Numerical simulation on gas production from hydrate-bearing sediments by depressurization considering time-varying reservoir compressibility

Abstract

Depressurization is a promising Natural Gas Hydrate (NGH) recovery method. However, the pressure drop can cause significant pore compression, particularly in clayey-silty reservoirs. Additionally, the decomposition of NGH will further weaken the reservoir strength, leading to the time-varying characteristics of reservoir compressibility. This study analyzed depressurization-based gas production under different NGH reservoir models and accounted for time-varying reservoir compressibility.
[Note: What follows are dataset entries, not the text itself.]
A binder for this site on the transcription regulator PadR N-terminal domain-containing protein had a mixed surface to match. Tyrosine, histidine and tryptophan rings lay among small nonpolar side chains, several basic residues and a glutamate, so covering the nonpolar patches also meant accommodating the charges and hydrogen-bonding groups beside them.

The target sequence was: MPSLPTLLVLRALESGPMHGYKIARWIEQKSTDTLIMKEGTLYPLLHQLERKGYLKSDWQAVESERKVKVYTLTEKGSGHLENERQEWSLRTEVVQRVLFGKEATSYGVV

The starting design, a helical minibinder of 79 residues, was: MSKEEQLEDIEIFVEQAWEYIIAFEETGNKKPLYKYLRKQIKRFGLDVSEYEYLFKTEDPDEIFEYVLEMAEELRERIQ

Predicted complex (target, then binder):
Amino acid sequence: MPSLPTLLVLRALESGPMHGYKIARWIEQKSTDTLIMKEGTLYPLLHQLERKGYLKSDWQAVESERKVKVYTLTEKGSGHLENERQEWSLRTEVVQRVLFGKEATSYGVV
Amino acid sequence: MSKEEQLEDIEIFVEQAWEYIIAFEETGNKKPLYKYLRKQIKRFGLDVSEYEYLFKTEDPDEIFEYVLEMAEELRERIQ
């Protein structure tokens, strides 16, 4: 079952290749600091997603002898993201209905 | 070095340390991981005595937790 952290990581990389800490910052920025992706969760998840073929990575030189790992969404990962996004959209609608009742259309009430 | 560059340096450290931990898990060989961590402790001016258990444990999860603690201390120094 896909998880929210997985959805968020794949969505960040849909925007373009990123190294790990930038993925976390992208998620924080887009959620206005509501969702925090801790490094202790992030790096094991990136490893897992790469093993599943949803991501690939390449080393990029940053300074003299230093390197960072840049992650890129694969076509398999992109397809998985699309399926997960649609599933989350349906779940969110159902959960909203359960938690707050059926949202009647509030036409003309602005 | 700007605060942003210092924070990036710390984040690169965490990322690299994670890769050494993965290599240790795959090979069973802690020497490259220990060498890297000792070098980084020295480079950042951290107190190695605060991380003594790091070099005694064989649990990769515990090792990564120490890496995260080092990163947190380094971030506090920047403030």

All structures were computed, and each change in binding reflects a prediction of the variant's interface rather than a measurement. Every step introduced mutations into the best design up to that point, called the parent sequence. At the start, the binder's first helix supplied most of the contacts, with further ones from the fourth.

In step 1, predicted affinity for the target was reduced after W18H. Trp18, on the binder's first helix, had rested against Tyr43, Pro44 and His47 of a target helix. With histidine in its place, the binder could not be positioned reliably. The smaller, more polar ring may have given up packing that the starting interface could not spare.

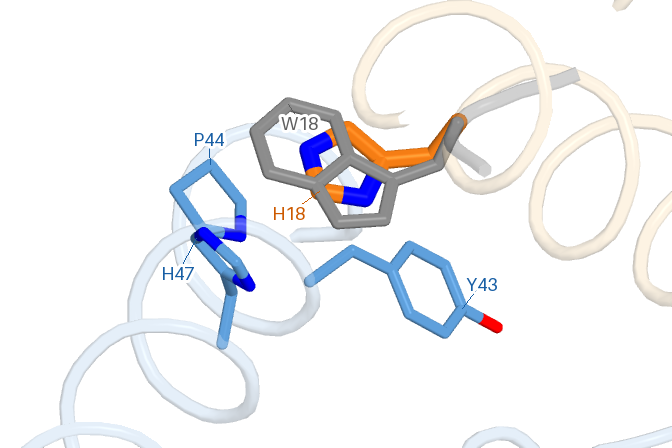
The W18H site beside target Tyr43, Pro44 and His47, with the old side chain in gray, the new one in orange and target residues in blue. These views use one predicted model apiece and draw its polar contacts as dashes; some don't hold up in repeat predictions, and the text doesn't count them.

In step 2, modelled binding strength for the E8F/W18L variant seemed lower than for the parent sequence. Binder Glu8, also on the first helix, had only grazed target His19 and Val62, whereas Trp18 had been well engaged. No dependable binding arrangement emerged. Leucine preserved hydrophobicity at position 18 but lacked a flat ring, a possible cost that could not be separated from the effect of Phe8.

The results showed that the increased reservoir compressibility caused by hydrate decomposition significantly affected the pressure propagation and permeability evolution, further diminishing gas production. The cumulative gas production from sandy reservoirs with lower reservoir compressibility could reach 60 times that from clayey-silty reservoirs with higher reservoir compressibility. The optimal bottom-hole pressure (BHP) gradually increased with the reservoir compressibility. For the reservoir with the higher compressibility, the cumulative gas production at a BHP of 3 MPa was 58% lower than at 9 MPa. Therefore, considering time-varying reservoir compressibility during hydrate decomposition is essential for accurately forecasting the gas production capacity of depressurization. Furthermore, BHP should be cautiously determined in reservoirs with higher reservoir compressibility.